# Work instruction
Please repeat the records, word for word and without gaps.

"""

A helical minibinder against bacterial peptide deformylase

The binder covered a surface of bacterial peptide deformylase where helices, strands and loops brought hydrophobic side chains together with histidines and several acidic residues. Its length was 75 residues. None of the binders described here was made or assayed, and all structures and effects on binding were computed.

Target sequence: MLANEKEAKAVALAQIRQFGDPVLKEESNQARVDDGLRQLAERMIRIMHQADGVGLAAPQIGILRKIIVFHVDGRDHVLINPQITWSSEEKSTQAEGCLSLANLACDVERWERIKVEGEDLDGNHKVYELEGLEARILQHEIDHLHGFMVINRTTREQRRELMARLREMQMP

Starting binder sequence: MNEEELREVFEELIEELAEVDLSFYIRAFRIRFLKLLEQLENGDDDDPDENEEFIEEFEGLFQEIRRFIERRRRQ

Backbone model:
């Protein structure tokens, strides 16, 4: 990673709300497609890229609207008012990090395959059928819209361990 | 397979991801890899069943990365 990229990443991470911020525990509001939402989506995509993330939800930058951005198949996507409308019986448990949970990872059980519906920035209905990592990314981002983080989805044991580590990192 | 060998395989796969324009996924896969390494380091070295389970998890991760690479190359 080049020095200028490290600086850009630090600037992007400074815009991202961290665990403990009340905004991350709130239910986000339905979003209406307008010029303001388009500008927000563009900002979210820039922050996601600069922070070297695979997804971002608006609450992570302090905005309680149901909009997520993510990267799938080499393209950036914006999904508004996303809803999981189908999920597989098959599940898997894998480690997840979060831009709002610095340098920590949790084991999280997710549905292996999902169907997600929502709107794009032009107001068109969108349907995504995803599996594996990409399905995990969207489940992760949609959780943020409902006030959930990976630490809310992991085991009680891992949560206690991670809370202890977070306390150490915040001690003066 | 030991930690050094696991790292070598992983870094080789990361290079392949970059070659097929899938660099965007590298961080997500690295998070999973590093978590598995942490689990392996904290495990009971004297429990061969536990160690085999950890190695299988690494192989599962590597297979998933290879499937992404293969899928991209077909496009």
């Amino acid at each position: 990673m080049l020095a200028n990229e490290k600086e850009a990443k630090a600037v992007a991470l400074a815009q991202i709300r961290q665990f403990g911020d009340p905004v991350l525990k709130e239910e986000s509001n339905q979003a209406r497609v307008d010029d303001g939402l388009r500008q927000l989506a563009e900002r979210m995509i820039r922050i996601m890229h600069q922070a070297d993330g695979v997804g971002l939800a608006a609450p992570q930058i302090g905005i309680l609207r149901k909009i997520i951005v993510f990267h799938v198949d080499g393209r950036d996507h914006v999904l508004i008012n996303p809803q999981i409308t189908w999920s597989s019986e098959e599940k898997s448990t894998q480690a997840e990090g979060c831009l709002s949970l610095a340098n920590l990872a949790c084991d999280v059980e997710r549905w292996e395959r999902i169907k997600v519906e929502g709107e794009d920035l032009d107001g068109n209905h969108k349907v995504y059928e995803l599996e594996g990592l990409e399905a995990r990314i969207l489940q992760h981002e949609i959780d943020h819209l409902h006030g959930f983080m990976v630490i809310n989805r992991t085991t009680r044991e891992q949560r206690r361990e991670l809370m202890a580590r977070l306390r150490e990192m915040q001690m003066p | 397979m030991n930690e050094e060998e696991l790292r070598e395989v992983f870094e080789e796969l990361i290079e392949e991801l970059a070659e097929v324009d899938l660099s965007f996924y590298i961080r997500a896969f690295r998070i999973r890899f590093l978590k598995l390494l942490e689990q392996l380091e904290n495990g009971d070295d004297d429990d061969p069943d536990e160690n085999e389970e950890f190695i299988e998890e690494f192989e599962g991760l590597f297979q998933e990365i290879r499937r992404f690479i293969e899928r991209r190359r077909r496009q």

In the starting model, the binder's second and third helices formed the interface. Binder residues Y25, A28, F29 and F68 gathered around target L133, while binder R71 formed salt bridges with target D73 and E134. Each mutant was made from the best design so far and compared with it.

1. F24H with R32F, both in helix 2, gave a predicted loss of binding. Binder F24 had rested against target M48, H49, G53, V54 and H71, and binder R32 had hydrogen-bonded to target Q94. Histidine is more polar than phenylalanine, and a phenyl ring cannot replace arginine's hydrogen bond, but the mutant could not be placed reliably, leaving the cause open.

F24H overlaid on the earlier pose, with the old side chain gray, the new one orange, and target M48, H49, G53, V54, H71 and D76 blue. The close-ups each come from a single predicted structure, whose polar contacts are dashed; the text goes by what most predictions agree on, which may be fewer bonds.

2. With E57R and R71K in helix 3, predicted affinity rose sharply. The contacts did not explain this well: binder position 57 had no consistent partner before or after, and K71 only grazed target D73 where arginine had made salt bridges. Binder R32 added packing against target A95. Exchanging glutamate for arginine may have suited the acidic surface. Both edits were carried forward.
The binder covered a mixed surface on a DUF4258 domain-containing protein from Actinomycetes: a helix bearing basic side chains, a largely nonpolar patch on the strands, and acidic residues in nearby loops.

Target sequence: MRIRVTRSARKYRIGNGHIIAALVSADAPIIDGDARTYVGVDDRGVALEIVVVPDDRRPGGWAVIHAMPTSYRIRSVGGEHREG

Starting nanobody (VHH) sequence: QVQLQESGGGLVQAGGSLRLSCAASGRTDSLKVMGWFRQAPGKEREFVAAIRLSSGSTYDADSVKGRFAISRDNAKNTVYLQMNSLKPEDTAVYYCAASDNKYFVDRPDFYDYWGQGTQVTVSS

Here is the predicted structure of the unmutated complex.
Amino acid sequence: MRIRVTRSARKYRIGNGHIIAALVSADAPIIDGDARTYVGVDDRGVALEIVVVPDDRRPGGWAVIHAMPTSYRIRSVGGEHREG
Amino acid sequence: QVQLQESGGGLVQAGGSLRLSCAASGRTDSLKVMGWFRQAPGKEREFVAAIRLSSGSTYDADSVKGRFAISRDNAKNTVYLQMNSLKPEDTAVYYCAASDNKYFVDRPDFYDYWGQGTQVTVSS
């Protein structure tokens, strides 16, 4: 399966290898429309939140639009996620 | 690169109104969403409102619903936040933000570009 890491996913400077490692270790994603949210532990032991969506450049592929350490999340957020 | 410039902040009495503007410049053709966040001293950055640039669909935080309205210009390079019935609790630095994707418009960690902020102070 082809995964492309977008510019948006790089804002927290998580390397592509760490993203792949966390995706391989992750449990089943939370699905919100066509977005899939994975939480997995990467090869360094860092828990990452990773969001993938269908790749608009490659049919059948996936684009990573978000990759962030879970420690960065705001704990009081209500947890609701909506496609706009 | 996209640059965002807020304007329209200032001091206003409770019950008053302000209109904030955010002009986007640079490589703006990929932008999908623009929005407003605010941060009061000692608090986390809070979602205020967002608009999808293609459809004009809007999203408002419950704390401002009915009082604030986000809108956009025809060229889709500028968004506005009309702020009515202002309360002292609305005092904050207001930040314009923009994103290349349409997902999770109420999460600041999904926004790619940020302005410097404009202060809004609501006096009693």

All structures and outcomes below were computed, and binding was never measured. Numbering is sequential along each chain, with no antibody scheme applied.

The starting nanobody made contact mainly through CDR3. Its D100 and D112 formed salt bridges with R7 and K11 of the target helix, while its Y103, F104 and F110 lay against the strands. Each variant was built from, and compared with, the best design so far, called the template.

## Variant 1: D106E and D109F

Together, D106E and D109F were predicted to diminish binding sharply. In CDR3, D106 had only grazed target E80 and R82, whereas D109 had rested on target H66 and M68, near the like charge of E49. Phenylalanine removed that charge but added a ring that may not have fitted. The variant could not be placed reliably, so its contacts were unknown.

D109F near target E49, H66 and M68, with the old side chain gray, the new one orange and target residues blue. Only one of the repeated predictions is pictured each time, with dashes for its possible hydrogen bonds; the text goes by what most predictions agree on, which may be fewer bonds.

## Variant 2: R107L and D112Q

"""

# Answer for the task
A helical minibinder against bacterial peptide deformylase

The binder covered a surface of bacterial peptide deformylase where helices, strands and loops brought hydrophobic side chains together with histidines and several acidic residues. Its length was 75 residues. None of the binders described here was made or assayed, and all structures and effects on binding were computed.

Target sequence: MLANEKEAKAVALAQIRQFGDPVLKEESNQARVDDGLRQLAERMIRIMHQADGVGLAAPQIGILRKIIVFHVDGRDHVLINPQITWSSEEKSTQAEGCLSLANLACDVERWERIKVEGEDLDGNHKVYELEGLEARILQHEIDHLHGFMVINRTTREQRRELMARLREMQMP

Starting binder sequence: MNEEELREVFEELIEELAEVDLSFYIRAFRIRFLKLLEQLENGDDDDPDENEEFIEEFEGLFQEIRRFIERRRRQ

Backbone model:
């Protein structure tokens, strides 16, 4: 990673709300497609890229609207008012990090395959059928819209361990 | 397979991801890899069943990365 990229990443991470911020525990509001939402989506995509993330939800930058951005198949996507409308019986448990949970990872059980519906920035209905990592990314981002983080989805044991580590990192 | 060998395989796969324009996924896969390494380091070295389970998890991760690479190359 080049020095200028490290600086850009630090600037992007400074815009991202961290665990403990009340905004991350709130239910986000339905979003209406307008010029303001388009500008927000563009900002979210820039922050996601600069922070070297695979997804971002608006609450992570302090905005309680149901909009997520993510990267799938080499393209950036914006999904508004996303809803999981189908999920597989098959599940898997894998480690997840979060831009709002610095340098920590949790084991999280997710549905292996999902169907997600929502709107794009032009107001068109969108349907995504995803599996594996990409399905995990969207489940992760949609959780943020409902006030959930990976630490809310992991085991009680891992949560206690991670809370202890977070306390150490915040001690003066 | 030991930690050094696991790292070598992983870094080789990361290079392949970059070659097929899938660099965007590298961080997500690295998070999973590093978590598995942490689990392996904290495990009971004297429990061969536990160690085999950890190695299988690494192989599962590597297979998933290879499937992404293969899928991209077909496009």
């Amino acid at each position: 990673m080049l020095a200028n990229e490290k600086e850009a990443k630090a600037v992007a991470l400074a815009q991202i709300r961290q665990f403990g911020d009340p905004v991350l525990k709130e239910e986000s509001n339905q979003a209406r497609v307008d010029d303001g939402l388009r500008q927000l989506a563009e900002r979210m995509i820039r922050i996601m890229h600069q922070a070297d993330g695979v997804g971002l939800a608006a609450p992570q930058i302090g905005i309680l609207r149901k909009i997520i951005v993510f990267h799938v198949d080499g393209r950036d996507h914006v999904l508004i008012n996303p809803q999981i409308t189908w999920s597989s019986e098959e599940k898997s448990t894998q480690a997840e990090g979060c831009l709002s949970l610095a340098n920590l990872a949790c084991d999280v059980e997710r549905w292996e395959r999902i169907k997600v519906e929502g709107e794009d920035l032009d107001g068109n209905h969108k349907v995504y059928e995803l599996e594996g990592l990409e399905a995990r990314i969207l489940q992760h981002e949609i959780d943020h819209l409902h006030g959930f983080m990976v630490i809310n989805r992991t085991t009680r044991e891992q949560r206690r361990e991670l809370m202890a580590r977070l306390r150490e990192m915040q001690m003066p | 397979m030991n930690e050094e060998e696991l790292r070598e395989v992983f870094e080789e796969l990361i290079e392949e991801l970059a070659e097929v324009d899938l660099s965007f996924y590298i961080r997500a896969f690295r998070i999973r890899f590093l978590k598995l390494l942490e689990q392996l380091e904290n495990g009971d070295d004297d429990d061969p069943d536990e160690n085999e389970e950890f190695i299988e998890e690494f192989e599962g991760l590597f297979q998933e990365i290879r499937r992404f690479i293969e899928r991209r190359r077909r496009q």

In the starting model, the binder's second and third helices formed the interface. Binder residues Y25, A28, F29 and F68 gathered around target L133, while binder R71 formed salt bridges with target D73 and E134. Each mutant was made from the best design so far and compared with it.

1. F24H with R32F, both in helix 2, gave a predicted loss of binding. Binder F24 had rested against target M48, H49, G53, V54 and H71, and binder R32 had hydrogen-bonded to target Q94. Histidine is more polar than phenylalanine, and a phenyl ring cannot replace arginine's hydrogen bond, but the mutant could not be placed reliably, leaving the cause open.

F24H overlaid on the earlier pose, with the old side chain gray, the new one orange, and target M48, H49, G53, V54, H71 and D76 blue. The close-ups each come from a single predicted structure, whose polar contacts are dashed; the text goes by what most predictions agree on, which may be fewer bonds.

2. With E57R and R71K in helix 3, predicted affinity rose sharply. The contacts did not explain this well: binder position 57 had no consistent partner before or after, and K71 only grazed target D73 where arginine had made salt bridges. Binder R32 added packing against target A95. Exchanging glutamate for arginine may have suited the acidic surface. Both edits were carried forward.
The binder covered a mixed surface on a DUF4258 domain-containing protein from Actinomycetes: a helix bearing basic side chains, a largely nonpolar patch on the strands, and acidic residues in nearby loops.

Target sequence: MRIRVTRSARKYRIGNGHIIAALVSADAPIIDGDARTYVGVDDRGVALEIVVVPDDRRPGGWAVIHAMPTSYRIRSVGGEHREG

Starting nanobody (VHH) sequence: QVQLQESGGGLVQAGGSLRLSCAASGRTDSLKVMGWFRQAPGKEREFVAAIRLSSGSTYDADSVKGRFAISRDNAKNTVYLQMNSLKPEDTAVYYCAASDNKYFVDRPDFYDYWGQGTQVTVSS

Here is the predicted structure of the unmutated complex.
Amino acid sequence: MRIRVTRSARKYRIGNGHIIAALVSADAPIIDGDARTYVGVDDRGVALEIVVVPDDRRPGGWAVIHAMPTSYRIRSVGGEHREG
Amino acid sequence: QVQLQESGGGLVQAGGSLRLSCAASGRTDSLKVMGWFRQAPGKEREFVAAIRLSSGSTYDADSVKGRFAISRDNAKNTVYLQMNSLKPEDTAVYYCAASDNKYFVDRPDFYDYWGQGTQVTVSS
């Protein structure tokens, strides 16, 4: 399966290898429309939140639009996620 | 690169109104969403409102619903936040933000570009 890491996913400077490692270790994603949210532990032991969506450049592929350490999340957020 | 410039902040009495503007410049053709966040001293950055640039669909935080309205210009390079019935609790630095994707418009960690902020102070 082809995964492309977008510019948006790089804002927290998580390397592509760490993203792949966390995706391989992750449990089943939370699905919100066509977005899939994975939480997995990467090869360094860092828990990452990773969001993938269908790749608009490659049919059948996936684009990573978000990759962030879970420690960065705001704990009081209500947890609701909506496609706009 | 996209640059965002807020304007329209200032001091206003409770019950008053302000209109904030955010002009986007640079490589703006990929932008999908623009929005407003605010941060009061000692608090986390809070979602205020967002608009999808293609459809004009809007999203408002419950704390401002009915009082604030986000809108956009025809060229889709500028968004506005009309702020009515202002309360002292609305005092904050207001930040314009923009994103290349349409997902999770109420999460600041999904926004790619940020302005410097404009202060809004609501006096009693």

All structures and outcomes below were computed, and binding was never measured. Numbering is sequential along each chain, with no antibody scheme applied.

The starting nanobody made contact mainly through CDR3. Its D100 and D112 formed salt bridges with R7 and K11 of the target helix, while its Y103, F104 and F110 lay against the strands. Each variant was built from, and compared with, the best design so far, called the template.

## Variant 1: D106E and D109F

Together, D106E and D109F were predicted to diminish binding sharply. In CDR3, D106 had only grazed target E80 and R82, whereas D109 had rested on target H66 and M68, near the like charge of E49. Phenylalanine removed that charge but added a ring that may not have fitted. The variant could not be placed reliably, so its contacts were unknown.

D109F near target E49, H66 and M68, with the old side chain gray, the new one orange and target residues blue. Only one of the repeated predictions is pictured each time, with dashes for its possible hydrogen bonds; the text goes by what most predictions agree on, which may be fewer bonds.

## Variant 2: R107L and D112Q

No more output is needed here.